Your answer should be each line of the entries that contains the word "blue", copied in full.

==*==

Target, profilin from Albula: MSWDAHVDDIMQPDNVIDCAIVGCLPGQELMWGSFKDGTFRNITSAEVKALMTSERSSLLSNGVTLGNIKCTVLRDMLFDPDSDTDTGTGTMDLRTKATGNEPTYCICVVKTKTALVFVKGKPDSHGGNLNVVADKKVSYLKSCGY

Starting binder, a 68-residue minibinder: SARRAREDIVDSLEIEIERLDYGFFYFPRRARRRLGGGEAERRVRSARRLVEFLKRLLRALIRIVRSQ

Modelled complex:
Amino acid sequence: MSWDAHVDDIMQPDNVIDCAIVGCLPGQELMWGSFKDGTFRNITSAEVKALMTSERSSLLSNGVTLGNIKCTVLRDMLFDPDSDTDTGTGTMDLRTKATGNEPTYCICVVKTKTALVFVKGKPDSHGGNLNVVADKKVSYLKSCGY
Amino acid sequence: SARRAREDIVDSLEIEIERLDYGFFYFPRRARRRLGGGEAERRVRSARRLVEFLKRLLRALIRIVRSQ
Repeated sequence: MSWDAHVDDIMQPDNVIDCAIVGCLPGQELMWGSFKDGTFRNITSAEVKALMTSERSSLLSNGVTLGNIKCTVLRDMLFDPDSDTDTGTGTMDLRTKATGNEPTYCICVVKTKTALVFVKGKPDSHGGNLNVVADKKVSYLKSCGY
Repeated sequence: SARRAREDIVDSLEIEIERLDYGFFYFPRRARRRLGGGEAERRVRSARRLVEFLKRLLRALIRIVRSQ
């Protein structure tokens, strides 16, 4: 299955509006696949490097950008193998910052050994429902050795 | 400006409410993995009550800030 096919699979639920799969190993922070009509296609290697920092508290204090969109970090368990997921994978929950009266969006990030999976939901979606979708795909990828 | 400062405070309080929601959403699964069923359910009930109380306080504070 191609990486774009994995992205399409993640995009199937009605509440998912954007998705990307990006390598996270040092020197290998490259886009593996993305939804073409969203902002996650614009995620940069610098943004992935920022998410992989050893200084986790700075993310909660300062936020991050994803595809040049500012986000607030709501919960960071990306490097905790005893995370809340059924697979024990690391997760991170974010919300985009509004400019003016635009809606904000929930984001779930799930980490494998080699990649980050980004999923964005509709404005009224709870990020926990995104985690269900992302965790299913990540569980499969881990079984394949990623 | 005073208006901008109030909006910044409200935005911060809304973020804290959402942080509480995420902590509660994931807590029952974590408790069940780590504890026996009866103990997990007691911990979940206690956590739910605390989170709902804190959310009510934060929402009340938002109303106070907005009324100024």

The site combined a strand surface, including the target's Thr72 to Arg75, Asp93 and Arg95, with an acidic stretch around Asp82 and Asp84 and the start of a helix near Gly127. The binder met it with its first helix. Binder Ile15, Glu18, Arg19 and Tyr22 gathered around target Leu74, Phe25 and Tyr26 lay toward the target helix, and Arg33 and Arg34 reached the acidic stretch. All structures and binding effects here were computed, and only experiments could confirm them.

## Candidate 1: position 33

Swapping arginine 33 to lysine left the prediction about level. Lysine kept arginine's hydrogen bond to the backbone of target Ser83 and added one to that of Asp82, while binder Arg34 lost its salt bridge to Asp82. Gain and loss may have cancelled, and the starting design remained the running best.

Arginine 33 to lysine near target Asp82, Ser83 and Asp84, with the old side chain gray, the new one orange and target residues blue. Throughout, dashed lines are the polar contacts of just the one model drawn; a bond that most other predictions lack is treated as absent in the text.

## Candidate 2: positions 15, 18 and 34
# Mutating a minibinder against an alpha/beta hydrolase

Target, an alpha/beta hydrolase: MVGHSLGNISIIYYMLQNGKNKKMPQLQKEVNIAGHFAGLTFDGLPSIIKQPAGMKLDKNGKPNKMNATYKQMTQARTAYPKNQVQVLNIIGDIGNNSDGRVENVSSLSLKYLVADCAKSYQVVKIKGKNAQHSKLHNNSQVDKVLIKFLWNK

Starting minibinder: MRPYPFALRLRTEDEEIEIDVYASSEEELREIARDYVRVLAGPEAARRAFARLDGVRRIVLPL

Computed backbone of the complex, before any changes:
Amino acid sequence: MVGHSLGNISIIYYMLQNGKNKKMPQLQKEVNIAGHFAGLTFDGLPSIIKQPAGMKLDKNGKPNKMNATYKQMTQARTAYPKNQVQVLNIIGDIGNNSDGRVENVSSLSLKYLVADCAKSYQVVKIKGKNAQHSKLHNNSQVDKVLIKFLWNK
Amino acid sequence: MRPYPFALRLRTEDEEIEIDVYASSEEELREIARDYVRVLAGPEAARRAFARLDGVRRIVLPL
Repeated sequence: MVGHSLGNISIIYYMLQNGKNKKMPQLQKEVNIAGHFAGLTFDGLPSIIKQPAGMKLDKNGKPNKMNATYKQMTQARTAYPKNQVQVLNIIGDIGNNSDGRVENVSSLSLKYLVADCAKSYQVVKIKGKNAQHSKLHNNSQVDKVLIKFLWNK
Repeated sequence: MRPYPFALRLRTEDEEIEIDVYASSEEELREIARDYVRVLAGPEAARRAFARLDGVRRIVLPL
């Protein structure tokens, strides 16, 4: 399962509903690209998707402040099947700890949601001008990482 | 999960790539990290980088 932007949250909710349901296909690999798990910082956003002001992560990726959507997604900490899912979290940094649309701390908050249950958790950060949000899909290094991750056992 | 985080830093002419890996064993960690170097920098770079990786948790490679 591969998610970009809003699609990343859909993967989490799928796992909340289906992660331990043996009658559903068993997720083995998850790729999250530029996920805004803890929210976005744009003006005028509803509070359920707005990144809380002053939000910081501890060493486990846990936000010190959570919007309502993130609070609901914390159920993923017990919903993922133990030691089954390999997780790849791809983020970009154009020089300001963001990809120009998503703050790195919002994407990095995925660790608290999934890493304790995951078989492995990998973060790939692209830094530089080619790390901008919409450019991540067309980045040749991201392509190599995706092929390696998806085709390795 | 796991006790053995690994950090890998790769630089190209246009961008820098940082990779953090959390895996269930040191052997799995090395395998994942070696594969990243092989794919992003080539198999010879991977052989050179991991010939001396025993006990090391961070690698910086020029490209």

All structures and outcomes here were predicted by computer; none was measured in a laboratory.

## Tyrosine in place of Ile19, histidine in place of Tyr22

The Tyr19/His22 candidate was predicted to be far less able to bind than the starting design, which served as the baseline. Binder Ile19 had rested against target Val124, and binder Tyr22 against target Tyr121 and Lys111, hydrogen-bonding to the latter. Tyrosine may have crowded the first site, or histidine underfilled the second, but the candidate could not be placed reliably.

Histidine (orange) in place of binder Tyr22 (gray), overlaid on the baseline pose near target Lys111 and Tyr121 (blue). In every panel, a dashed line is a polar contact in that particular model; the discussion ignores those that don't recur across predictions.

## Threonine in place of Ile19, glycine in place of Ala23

==*==

#### [Answer space]
Arginine 33 to lysine near target Asp82, Ser83 and Asp84, with the old side chain gray, the new one orange and target residues blue. Throughout, dashed lines are the polar contacts of just the one model drawn; a bond that most other predictions lack is treated as absent in the text.
Histidine (orange) in place of binder Tyr22 (gray), overlaid on the baseline pose near target Lys111 and Tyr121 (blue). In every panel, a dashed line is a polar contact in that particular model; the discussion ignores those that don't recur across predictions.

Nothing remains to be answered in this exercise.